A: I have already stated yesterday that these vaccinations were based on discussions which had taken place between the camp commandant and myself, that originally there had been no intention of having any other agency concerned in them, but that Hirt, when he heard about it, considered it necessary, since this was a new type of vaccination, to request special approval for it, and that started the entire correspondence.
Q: You also mentioned the reports on your work which you sent to the Reich Research Council. To whom were these reports addressed, as far as they went to the Reich Research Council?
A: The Reich Research Council.
Q: But did they go to the head of the specialized department (Fachspartenleiter), for instance to Generalarzt [General Physician] Schreiber, or what do you know about the way the correspondence was received there?
A: For years I had the habit of sending my reports to an administrative official whom I knew for many years, that was a Dr. Breuer, and he probably forwarded them to the official in charge of that particular subject; I assume that Dr. Breuer might have taken my reports together with others and given them to Schreiber, or whoever was dealing with that matter.
Q: Concerning the typhus vaccinations, may I then sum up that Sievers was of no importance as far as the execution of these experiments was concerned, and also as to the typhus research itself, and had no connection with it as far as you know?
A: With the work itself Sievers had nothing to do, of course, and as far as I understand it, Sievers only passed on my application with a recommendation. I believe there is a letter to me where Sievers informs me that he has passed on my request.
Q: The prosecution has submitted a Document NO 881, Exhibit 280. That is an affidavit by Rene Colomba Wagner, who was a scientific draftsman with Professor Hirt in Strasbourg.
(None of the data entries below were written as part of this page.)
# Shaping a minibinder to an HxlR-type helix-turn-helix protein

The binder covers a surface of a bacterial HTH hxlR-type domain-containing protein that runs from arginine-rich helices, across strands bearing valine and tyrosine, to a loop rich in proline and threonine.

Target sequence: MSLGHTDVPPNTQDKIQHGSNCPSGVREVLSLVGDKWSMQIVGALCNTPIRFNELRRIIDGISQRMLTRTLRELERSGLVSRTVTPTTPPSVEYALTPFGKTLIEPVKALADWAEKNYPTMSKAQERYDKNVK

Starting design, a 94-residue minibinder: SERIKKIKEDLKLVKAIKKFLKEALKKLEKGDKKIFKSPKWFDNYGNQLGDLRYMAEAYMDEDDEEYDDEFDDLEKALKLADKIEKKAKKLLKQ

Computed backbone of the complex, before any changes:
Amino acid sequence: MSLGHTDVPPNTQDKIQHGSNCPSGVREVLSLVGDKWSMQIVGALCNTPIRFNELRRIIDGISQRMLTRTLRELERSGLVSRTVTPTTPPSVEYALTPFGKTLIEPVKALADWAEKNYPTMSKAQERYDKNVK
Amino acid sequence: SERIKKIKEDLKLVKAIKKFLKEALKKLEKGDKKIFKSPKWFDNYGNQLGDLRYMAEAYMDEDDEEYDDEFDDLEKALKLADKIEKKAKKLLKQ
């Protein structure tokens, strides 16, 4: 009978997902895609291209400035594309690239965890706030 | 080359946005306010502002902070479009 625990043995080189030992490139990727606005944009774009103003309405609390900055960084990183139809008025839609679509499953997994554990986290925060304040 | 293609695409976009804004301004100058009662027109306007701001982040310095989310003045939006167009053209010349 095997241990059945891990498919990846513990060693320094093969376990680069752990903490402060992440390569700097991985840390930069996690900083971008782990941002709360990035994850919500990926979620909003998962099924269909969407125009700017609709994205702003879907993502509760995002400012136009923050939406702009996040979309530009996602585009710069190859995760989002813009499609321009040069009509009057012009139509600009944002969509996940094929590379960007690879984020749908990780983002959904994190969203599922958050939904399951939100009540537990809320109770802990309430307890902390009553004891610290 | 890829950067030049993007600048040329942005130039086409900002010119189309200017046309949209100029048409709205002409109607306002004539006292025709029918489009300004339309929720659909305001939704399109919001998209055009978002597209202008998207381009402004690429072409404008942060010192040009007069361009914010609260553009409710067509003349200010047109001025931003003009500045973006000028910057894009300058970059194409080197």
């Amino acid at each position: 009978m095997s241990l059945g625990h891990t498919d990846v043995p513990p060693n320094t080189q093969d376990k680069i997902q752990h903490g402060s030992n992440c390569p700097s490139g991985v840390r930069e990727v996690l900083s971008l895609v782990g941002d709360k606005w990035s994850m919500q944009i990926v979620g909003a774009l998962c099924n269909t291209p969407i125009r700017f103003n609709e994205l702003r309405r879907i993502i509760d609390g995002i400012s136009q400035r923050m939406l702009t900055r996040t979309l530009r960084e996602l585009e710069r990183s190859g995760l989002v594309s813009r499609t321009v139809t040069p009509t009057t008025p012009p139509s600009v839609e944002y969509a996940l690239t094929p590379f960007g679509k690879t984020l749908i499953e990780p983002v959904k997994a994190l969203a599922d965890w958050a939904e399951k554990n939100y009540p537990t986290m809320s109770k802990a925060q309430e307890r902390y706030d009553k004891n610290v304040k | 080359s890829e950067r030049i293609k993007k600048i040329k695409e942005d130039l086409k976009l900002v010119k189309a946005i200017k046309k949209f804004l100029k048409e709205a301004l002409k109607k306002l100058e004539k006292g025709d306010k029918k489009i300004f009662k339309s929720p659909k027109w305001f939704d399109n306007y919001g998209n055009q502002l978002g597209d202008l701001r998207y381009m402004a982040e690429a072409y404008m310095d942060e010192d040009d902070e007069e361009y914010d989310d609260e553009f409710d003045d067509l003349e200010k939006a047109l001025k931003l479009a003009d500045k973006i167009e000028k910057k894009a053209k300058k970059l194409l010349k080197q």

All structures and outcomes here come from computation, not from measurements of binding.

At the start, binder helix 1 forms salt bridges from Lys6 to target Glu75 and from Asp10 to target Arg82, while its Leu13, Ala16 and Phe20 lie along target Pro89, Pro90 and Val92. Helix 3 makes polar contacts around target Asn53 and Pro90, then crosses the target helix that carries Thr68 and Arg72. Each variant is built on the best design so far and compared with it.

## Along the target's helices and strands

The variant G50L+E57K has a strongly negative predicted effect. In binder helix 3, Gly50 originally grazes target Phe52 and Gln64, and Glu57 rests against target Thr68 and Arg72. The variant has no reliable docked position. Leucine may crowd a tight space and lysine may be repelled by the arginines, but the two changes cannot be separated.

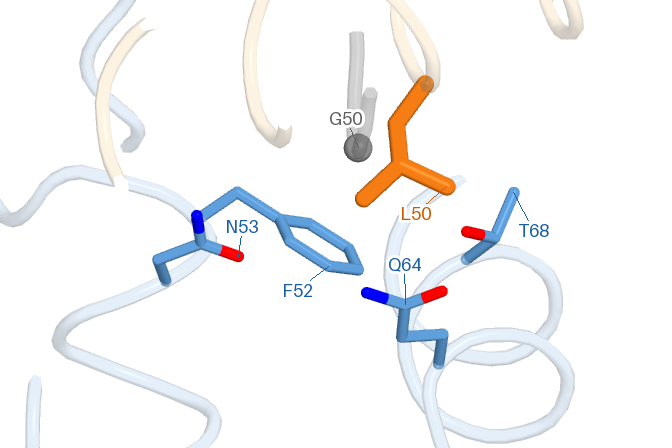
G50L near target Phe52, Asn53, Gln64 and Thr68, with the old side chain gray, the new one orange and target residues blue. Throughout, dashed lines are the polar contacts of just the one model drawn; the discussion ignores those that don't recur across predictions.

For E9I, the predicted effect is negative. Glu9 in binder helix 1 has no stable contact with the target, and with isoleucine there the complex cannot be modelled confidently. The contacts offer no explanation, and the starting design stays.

In this affidavit Wagner speaks of Sievers as being the superior of professor Hirt and says literally, and I quote:
Sievers was frequently in Strasbourg and was informed about the facts mentioned below. He received regular reports on all work conducted by Professor Hirt at the University of Strasbourg, and through Hirt he was also always informed about the work done by Professor Haagen. I myself frequently saw Sievers at Strasbourg in Hirt's office where I worked.
You were also a professor at the University of Strasbourg, were you not, and a colleague of Professor Hirt, as you have explained today? From your work at Strasbourg do you know that Sievers was the superior of Hirt, or did Hirt in conversation with you Speak of Sievers as his superior?
A: In his position as a professor and director of the Anatomical Institute Professor Hirt could not have been subordinate to Sievers.
Q: Did you know Hirt's office in the Anatomical Institute?
A: Yes, I did.
Q: Did you ever meet this Wagner there?
A: I cannot remember ever having seen him.
Q: Suppose you went to a conference in Hirt's office. Could Wagner find out about that?
A: Surely. Yes.
Q: Do you know where Wagner's room was?
A: No, I do not know that. But it is possible, of course, that one met in the corridor. That is not excluded. That is quite possible.
Q: By coincidence.
A: Yes, by coincidence, of course.
THE PRESIDENT: Counsel, how many more questions have you to propound to the witness?
DR. WEISSGERBER: I have approximately four or five questions, Mr. President.
THE PRESIDENT: The Tribunal will now be in recess until one-thirty.